**Problem to solve**
Output the number of lines in the entries below with the string "binder" in them, and nothing further.
--- Data for this exercise Enclosed Below ---
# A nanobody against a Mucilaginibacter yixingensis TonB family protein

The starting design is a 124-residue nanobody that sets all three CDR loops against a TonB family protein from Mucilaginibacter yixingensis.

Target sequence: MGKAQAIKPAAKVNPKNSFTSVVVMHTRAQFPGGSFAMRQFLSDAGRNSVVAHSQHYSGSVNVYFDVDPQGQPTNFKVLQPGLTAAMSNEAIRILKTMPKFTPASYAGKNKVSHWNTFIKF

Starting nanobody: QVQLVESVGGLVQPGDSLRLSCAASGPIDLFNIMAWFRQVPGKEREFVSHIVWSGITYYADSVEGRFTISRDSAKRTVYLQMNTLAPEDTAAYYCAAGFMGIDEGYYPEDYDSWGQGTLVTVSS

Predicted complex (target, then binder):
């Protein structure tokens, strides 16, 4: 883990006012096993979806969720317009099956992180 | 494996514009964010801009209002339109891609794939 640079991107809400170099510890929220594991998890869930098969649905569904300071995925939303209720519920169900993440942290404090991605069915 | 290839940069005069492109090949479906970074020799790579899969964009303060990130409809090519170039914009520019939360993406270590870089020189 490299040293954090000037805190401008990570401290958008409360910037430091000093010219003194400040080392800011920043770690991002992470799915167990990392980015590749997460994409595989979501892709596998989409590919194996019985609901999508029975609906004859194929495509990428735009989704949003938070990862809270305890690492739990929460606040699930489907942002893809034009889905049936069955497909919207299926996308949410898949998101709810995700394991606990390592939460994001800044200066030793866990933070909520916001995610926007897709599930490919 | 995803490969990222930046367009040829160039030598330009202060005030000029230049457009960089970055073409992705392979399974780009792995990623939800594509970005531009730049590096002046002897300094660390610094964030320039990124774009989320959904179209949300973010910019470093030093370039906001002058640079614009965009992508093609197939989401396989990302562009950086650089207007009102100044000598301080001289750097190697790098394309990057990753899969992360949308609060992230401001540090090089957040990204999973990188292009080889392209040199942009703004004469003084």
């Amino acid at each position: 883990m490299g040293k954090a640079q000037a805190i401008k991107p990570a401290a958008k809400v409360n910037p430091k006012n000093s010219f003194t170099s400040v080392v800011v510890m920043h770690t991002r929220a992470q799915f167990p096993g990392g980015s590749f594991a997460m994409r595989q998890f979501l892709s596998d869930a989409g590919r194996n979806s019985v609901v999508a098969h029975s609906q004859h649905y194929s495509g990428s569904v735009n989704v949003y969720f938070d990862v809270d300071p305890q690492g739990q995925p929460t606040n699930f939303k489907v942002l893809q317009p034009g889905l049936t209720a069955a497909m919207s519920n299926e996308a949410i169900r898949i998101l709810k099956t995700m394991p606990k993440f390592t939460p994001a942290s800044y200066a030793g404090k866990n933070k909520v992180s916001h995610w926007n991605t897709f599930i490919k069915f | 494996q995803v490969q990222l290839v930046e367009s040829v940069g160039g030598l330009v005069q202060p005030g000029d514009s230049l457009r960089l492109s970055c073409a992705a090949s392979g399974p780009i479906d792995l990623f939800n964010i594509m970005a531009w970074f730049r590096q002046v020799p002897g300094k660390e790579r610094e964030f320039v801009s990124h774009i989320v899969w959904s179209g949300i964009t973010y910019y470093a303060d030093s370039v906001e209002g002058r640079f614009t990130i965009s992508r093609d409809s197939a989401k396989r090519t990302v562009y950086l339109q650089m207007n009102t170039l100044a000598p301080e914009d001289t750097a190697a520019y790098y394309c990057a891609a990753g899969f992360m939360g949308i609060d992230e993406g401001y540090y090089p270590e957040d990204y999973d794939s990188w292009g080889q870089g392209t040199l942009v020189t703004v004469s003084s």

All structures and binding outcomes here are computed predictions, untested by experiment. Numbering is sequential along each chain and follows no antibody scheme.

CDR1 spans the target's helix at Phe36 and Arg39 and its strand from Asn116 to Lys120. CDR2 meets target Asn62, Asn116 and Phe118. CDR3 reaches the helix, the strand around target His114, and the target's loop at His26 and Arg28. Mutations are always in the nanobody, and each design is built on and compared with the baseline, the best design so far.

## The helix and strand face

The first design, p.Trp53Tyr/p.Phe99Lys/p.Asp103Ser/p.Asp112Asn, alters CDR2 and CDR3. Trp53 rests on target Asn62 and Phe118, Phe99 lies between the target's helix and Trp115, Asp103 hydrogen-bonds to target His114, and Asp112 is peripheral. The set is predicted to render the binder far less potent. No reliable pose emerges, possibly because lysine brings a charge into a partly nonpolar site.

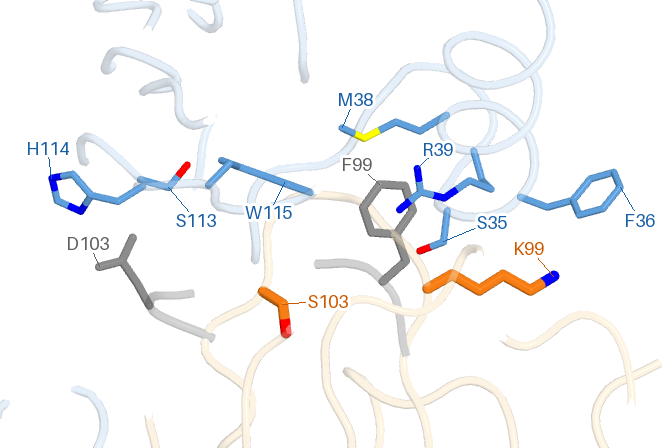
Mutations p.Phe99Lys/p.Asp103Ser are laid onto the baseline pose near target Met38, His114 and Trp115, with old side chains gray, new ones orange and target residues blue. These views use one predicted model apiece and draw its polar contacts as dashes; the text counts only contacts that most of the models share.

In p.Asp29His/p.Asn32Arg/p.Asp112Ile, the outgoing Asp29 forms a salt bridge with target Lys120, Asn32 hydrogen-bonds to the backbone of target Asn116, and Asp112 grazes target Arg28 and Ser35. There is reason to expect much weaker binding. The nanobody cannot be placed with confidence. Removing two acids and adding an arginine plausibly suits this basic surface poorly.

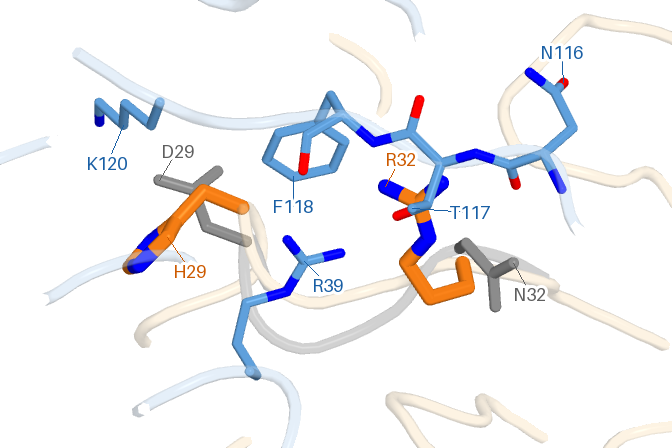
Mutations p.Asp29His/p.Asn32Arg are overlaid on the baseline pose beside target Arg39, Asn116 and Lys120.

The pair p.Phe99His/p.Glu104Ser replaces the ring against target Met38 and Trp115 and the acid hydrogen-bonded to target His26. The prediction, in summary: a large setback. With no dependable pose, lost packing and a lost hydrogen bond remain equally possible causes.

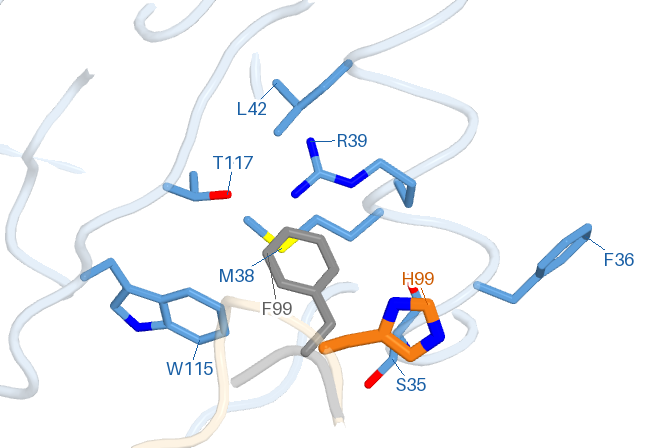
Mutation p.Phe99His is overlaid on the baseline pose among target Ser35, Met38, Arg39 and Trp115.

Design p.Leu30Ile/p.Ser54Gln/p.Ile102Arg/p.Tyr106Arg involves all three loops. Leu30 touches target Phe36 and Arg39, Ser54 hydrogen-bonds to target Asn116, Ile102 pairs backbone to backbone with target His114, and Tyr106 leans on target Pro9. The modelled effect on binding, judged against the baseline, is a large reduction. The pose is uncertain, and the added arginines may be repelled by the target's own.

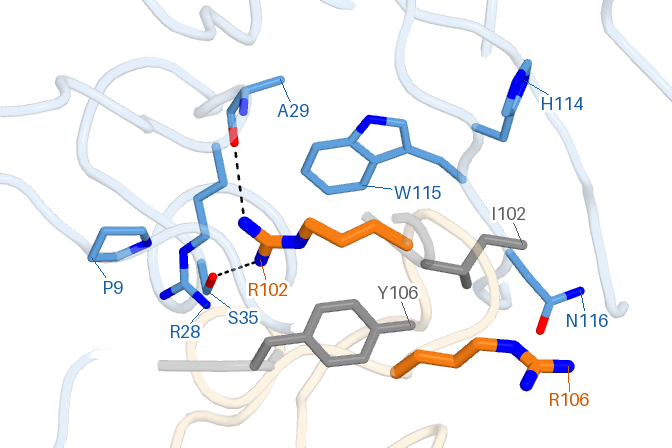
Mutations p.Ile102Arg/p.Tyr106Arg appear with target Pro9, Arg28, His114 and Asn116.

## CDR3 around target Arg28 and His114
--- End of Enclosed Data for this exercise ---
**Answer**
2